(38)

2.7K 198 22
                                    


Kabar soal penembakan di alun-alun kota sabtu lalu menjadi trending topic selama seminggu penuh. Berita seputar kehidupan Dania tak pernah luput dari liputan gosip. Meski Imran tidak berusaha menampik kebenaran kabar itu atau fakta kalau Dania masih menggantung harapan pria itu.

Pagi itu Dania menerabas masuk ke kelas Toha setelah seminggu pemuda itu tidak membalas pesan maupun mengangkat telepon darinya. "Kenapa tidak ke perpustakaan? Aku menunggumu di sana," kata Dania begitu tiba di sebelah meja pojok paling belakang dekat jendela. "Kau berusaha menghindariku?"

Namun tidak ada tanggapan dari Toha. Memilih terus bersandar ke jendela sambil memejam mata dengan sepasang headset menancap ke telinga. Menangkal segala bentuk gangguan suara di dalam ruang kelas.

Dengan geram Dania mencabut headset dari telinga Toha. "Berapa kali harus kubilang padamu; semua ini hanya salah paham! Dia mengira aku yang menulis pesan ... rahasiamu."

Toha mendengus muak. "Kalau begitu, kenapa kau tidak menolak pria itu?"

Dania merunduk lesu. "Karena kalau aku menolak, dia akan menjauh darimu."

"Jangan libatkan aku dalam permainan kotormu," desis Toha sambil merebut kembali headset dari tangan Dania.

"Dia ... straight, Toha."

"Bukan urusanku,." sahut Toha sambil membuang muka dan menatap keluar jendela.

"A-aku berusaha membantu. Kupikir, dia akan membalas cintamu kalau kalian sering bertemu," jelas Dania sambil menggigit bibir agar tidak bergetar dan tampak rapuh di depan Toha.

"Berhenti belagak pahlawan di depanku, Dania. Kau tidak lebih buruk dari para penjilat itu; berteman hanya untuk mengambil keuntungan dariku."

Dania tertegun, sadar akan kebenaran itu. "A-aku hanya--"

"Cukup, Dania. Aku sudah muak berteman dengan jalang sepertimu," tukas Toha sambil menyandang ransel ke bahu dan keluar dari ruang kelas itu.

Dania mendongak sambil mengerjap mata cepat. Menahan genangan air yang terasa membakar pelupuk. Mengatur napas kala sebongkah rasa bersalah menyumbat kerongkongan.
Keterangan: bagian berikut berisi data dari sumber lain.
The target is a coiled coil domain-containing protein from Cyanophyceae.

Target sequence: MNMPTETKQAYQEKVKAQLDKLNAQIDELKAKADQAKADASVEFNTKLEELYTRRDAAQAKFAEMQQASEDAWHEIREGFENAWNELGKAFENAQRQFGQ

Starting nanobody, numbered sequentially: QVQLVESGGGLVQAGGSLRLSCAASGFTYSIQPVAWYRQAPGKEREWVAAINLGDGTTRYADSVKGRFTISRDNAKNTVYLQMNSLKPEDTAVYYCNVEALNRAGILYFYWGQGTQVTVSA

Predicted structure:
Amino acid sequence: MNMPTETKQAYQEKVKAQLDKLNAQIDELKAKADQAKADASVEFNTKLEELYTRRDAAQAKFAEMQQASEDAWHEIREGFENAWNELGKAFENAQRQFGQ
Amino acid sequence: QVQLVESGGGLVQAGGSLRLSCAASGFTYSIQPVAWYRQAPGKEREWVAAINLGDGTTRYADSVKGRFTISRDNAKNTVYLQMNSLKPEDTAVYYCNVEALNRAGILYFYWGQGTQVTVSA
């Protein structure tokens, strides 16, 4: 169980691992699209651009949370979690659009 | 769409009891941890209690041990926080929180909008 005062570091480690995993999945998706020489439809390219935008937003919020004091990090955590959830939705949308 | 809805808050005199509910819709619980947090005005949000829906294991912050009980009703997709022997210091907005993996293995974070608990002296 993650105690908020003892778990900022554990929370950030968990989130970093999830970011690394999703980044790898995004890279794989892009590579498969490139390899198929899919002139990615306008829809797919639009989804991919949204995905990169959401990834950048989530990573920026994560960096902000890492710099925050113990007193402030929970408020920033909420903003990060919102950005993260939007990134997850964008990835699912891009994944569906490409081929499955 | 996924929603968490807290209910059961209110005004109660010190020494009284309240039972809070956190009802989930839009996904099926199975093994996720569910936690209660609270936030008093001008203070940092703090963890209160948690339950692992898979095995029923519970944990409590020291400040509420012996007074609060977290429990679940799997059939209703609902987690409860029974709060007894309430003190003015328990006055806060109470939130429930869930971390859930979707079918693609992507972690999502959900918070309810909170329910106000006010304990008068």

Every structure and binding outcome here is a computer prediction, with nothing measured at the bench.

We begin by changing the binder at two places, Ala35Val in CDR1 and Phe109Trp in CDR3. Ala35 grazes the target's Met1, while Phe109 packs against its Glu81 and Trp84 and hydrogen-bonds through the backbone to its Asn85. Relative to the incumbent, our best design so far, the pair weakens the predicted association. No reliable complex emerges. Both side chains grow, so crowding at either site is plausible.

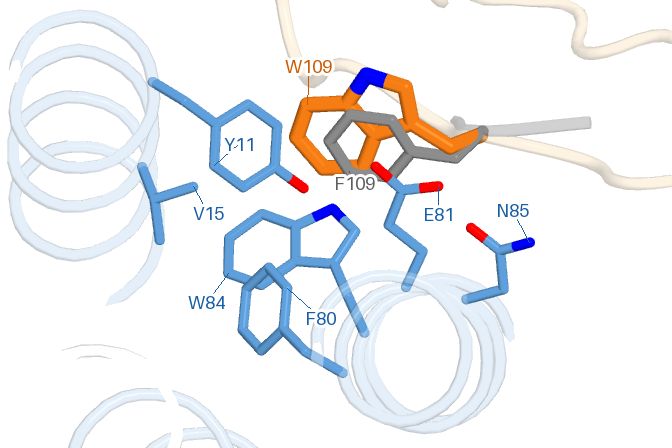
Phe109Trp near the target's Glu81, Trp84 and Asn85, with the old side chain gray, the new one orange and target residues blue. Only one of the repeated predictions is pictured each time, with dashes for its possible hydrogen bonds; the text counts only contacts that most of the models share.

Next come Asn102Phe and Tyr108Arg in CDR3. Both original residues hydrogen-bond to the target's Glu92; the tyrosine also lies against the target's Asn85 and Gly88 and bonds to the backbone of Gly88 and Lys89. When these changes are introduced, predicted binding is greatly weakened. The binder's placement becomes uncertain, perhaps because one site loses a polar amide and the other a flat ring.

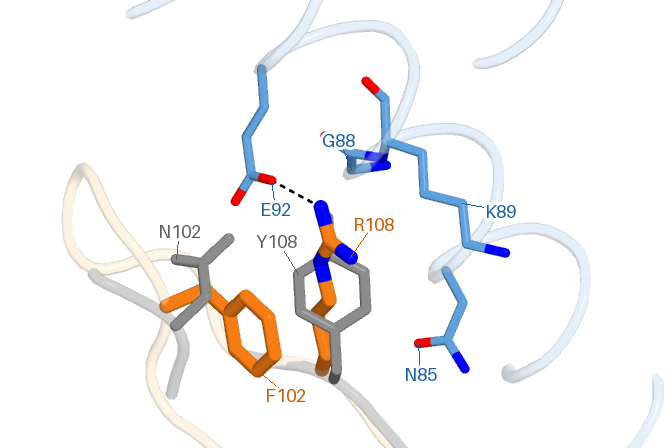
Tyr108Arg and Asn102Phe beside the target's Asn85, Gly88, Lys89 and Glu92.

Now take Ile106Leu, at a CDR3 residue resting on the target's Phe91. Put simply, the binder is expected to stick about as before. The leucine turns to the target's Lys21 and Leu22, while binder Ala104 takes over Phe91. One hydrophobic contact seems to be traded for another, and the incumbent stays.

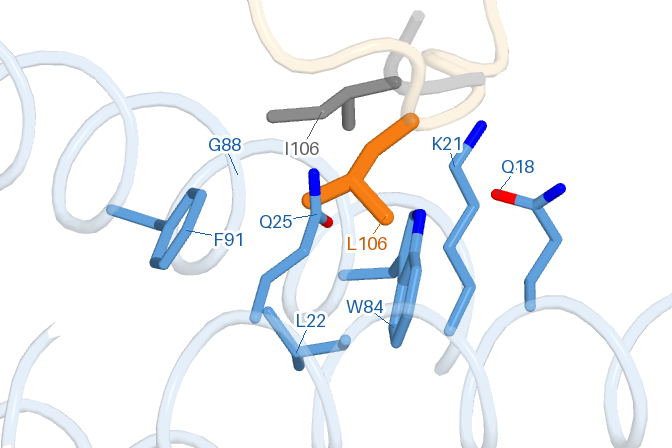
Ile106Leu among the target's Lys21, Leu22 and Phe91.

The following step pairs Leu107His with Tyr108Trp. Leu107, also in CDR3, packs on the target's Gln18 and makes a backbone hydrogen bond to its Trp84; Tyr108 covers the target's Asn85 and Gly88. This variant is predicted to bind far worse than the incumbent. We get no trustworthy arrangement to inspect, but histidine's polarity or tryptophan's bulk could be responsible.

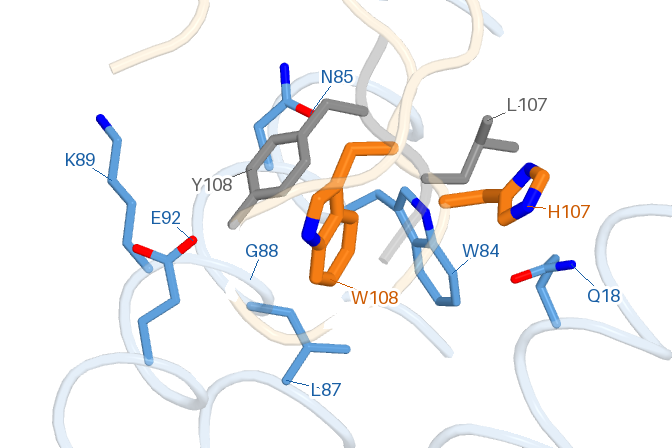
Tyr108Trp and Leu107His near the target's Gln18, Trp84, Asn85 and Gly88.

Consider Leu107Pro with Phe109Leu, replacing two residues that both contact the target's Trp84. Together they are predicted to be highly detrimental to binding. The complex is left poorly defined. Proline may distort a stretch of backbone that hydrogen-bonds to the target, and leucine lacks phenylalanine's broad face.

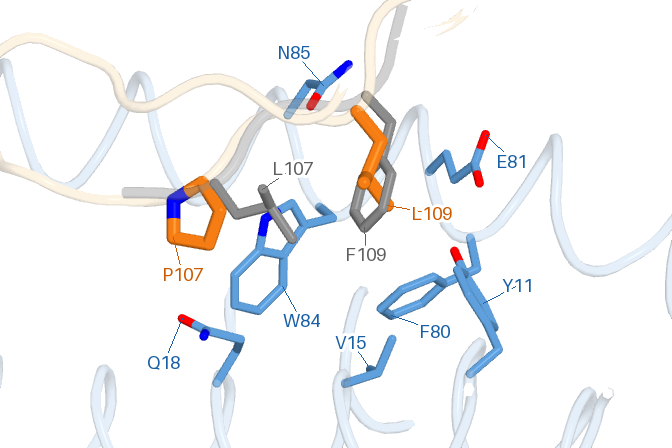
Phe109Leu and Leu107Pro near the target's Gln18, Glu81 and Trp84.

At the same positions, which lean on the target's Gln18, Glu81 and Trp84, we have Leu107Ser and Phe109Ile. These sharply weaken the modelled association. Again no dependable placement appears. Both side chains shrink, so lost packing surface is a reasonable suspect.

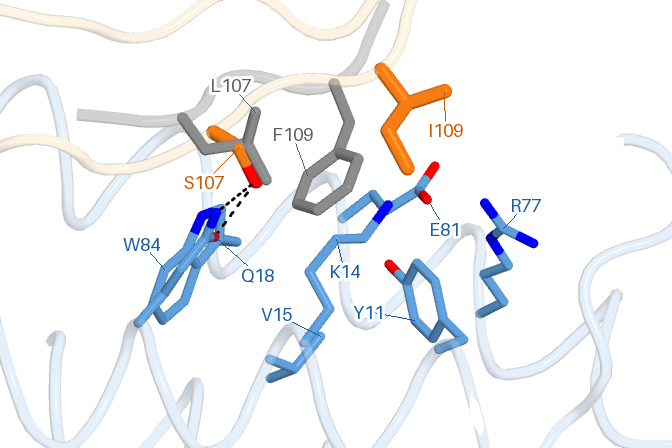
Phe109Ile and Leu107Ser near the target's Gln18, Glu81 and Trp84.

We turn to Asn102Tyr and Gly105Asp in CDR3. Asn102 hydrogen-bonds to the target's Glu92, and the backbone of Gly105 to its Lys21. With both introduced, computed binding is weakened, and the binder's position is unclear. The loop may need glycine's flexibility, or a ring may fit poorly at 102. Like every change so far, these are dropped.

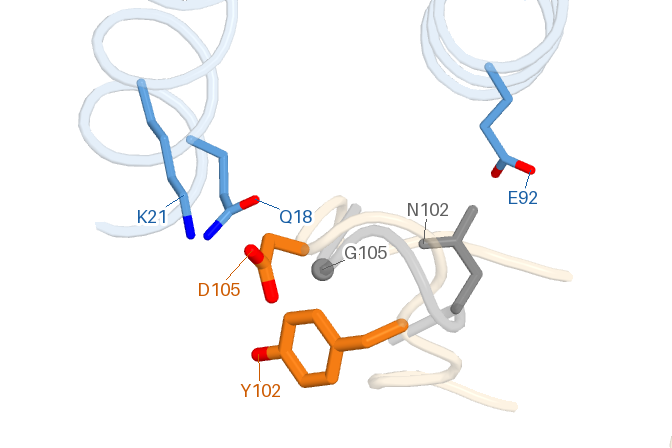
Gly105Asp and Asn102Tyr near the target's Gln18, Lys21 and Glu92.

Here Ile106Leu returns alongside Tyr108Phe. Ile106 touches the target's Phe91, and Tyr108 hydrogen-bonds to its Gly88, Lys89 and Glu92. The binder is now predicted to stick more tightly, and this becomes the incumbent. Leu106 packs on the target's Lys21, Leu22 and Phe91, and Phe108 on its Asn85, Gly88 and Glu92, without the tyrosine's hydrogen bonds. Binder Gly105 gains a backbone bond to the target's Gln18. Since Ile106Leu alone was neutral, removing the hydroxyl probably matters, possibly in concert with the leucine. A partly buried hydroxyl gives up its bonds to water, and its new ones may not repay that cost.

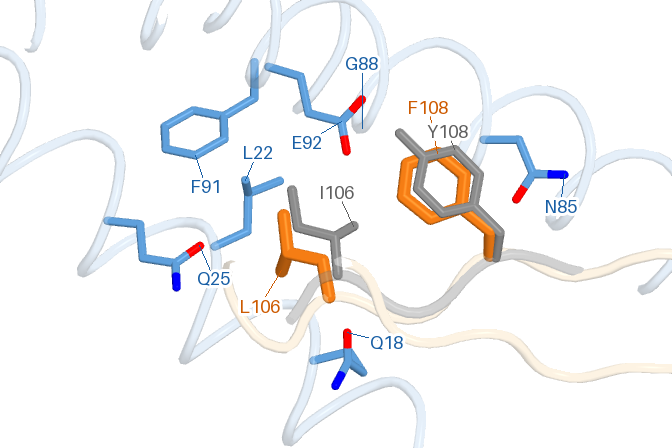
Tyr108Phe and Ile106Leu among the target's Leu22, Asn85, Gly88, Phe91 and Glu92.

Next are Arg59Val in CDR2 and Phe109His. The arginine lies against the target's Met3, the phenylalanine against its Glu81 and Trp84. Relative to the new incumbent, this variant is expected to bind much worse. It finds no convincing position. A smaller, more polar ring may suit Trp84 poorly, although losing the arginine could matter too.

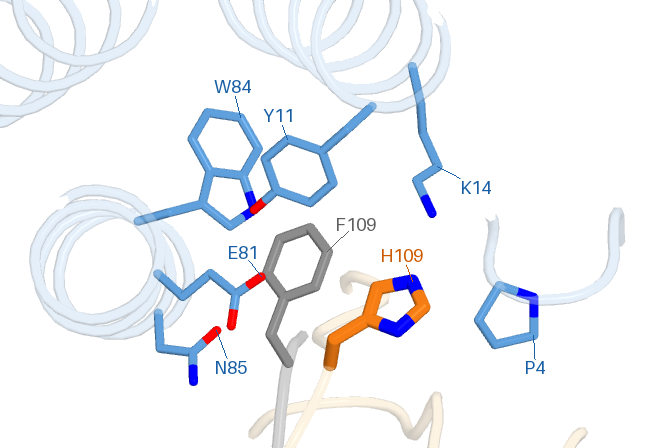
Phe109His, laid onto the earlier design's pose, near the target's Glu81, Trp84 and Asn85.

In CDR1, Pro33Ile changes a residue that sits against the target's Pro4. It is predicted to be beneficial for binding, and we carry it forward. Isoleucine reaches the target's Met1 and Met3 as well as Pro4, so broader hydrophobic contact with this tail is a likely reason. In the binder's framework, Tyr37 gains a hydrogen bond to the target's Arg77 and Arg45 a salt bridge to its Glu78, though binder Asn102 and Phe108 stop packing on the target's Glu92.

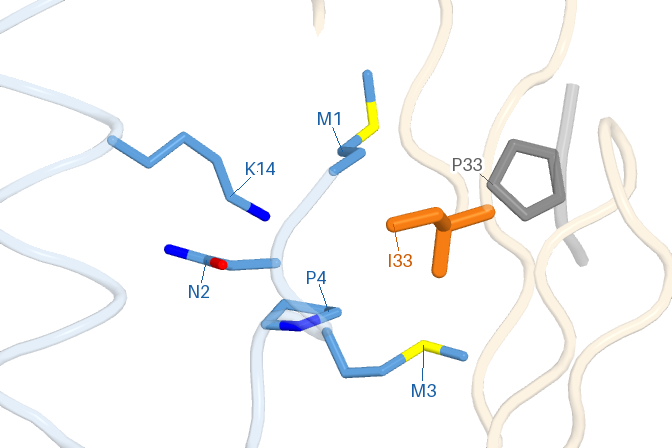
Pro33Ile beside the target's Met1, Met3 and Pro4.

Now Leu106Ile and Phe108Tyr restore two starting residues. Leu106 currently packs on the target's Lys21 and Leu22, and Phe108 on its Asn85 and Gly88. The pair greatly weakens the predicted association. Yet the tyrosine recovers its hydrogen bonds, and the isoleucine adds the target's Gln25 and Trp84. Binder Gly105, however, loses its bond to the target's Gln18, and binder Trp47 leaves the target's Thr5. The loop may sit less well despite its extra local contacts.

Sejak kunjungan pagi itu, Toha tidak pernah bertemu Dania. Baik di kantin saat jam makan siang maupun di perpustakaan ketika sibuk mencari bahan referensi untuk penulisan skripsi. Gadis itu bagai hilang ditelan bumi.

Sampai pekan ketiga setelah insiden penembakan di alun-alun kota dan pekan kedua sejak kunjungan terakhir Dania ke kelas Toha, Imran mendadak duduk di seberang meja Toha saat sedang makan siang di kantin.
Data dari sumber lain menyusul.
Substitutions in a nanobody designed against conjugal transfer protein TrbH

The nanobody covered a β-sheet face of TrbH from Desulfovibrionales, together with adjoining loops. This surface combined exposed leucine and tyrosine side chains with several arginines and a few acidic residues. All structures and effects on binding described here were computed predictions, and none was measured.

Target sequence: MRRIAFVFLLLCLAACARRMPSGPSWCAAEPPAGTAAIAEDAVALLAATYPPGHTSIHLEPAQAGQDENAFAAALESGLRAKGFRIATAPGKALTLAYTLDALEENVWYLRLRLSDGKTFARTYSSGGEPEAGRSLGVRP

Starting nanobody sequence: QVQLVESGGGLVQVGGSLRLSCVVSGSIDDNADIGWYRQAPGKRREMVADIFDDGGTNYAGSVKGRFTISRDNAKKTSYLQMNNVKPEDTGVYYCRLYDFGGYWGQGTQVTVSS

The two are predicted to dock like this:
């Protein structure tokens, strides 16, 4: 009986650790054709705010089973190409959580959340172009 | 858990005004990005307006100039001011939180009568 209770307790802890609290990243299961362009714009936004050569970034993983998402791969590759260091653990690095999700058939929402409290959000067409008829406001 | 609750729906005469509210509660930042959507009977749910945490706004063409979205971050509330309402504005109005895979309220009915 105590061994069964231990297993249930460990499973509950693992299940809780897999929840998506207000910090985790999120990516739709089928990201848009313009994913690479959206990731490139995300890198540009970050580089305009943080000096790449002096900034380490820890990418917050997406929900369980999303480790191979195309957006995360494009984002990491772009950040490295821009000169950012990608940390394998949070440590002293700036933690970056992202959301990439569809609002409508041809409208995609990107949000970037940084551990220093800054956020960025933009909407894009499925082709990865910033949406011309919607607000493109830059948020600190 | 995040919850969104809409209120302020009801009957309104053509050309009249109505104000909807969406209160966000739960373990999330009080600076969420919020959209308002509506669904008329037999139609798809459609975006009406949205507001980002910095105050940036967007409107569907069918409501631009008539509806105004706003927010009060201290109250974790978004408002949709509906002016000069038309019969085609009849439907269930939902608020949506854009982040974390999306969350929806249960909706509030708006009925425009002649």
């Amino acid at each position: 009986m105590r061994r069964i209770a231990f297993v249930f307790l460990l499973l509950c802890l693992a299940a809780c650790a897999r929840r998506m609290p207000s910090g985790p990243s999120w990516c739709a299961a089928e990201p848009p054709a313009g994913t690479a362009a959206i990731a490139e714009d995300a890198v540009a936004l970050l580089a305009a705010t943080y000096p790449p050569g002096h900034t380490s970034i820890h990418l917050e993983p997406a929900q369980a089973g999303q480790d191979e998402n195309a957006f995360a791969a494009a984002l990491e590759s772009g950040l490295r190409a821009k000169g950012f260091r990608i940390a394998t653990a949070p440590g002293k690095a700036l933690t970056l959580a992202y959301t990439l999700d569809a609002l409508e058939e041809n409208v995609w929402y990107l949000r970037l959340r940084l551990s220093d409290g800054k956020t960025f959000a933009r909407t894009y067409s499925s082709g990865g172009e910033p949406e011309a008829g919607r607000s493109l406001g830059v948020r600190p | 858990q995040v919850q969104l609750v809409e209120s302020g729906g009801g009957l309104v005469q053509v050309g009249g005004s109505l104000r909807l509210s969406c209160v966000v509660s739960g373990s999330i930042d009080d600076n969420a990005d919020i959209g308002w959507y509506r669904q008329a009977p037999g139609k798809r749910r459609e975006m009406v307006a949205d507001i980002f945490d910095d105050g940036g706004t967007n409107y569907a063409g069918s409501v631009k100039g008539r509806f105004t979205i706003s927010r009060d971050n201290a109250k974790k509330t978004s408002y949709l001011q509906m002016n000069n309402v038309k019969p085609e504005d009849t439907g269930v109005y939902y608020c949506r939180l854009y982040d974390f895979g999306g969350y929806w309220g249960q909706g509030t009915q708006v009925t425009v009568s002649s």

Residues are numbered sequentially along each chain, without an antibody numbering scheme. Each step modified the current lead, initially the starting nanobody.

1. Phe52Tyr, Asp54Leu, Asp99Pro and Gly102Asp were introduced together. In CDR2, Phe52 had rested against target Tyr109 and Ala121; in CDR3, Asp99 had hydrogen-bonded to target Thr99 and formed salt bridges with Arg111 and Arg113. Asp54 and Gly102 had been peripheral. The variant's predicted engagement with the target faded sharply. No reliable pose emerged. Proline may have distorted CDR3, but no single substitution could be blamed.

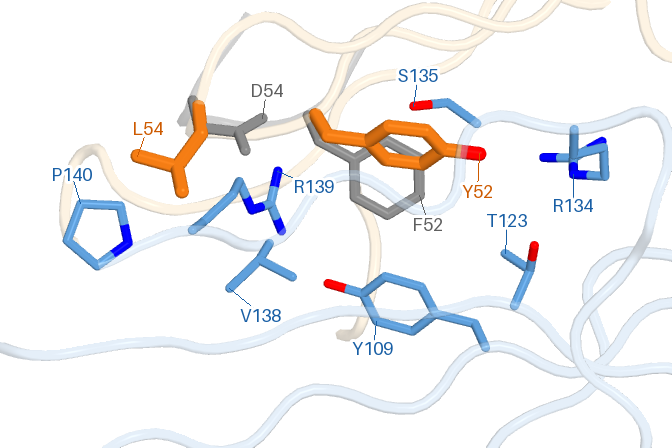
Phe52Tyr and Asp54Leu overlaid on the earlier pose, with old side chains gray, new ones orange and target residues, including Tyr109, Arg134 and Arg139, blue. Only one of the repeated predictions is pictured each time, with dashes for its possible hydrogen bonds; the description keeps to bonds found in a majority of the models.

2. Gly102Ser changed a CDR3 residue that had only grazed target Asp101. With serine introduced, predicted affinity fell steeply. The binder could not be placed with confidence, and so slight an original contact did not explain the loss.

Meski luka hati belum pulih, namun getaran itu masih ada setiap kali Toha berada di dekat pria itu.

"Toha?" tanya Imran memastikan tak salah orang.

"Tumben makan di kantin," sahut Toha sambil mengangguk dan berusaha menjaga debaran jantung tetap stabil ketika sadar pria yang duduk di seberang sana bukan sekadar bayangan semu.

Toha tldak menyangka, bisa begitu dekat dengan Imran. Hanya dengan uluran tangan, dia bisa menyentuh sosok yang selama ini menjadi fantasi liarnya.

"Imran,," ucap Imran mengenalkan diri sambil mengulur lengan yang segera bersambut jabatan hangat dari tangan Toha.

Tertegun ketika mendapatl betapa hangat dan kuat genggaman pria itu. "Muhammad Imran Alfatih?" ulang Toha otomatis seakan nama itu sudah terekam kuat di alam bawah sadar.

"Yeah, lengkap sekali."

Toha mengedik bahu, "Aku tahu dari Dania."

Binar mata Imran meredup. "Itu pula alasanku datang kemari. Maksudku, duduk di sini ... bersamamu."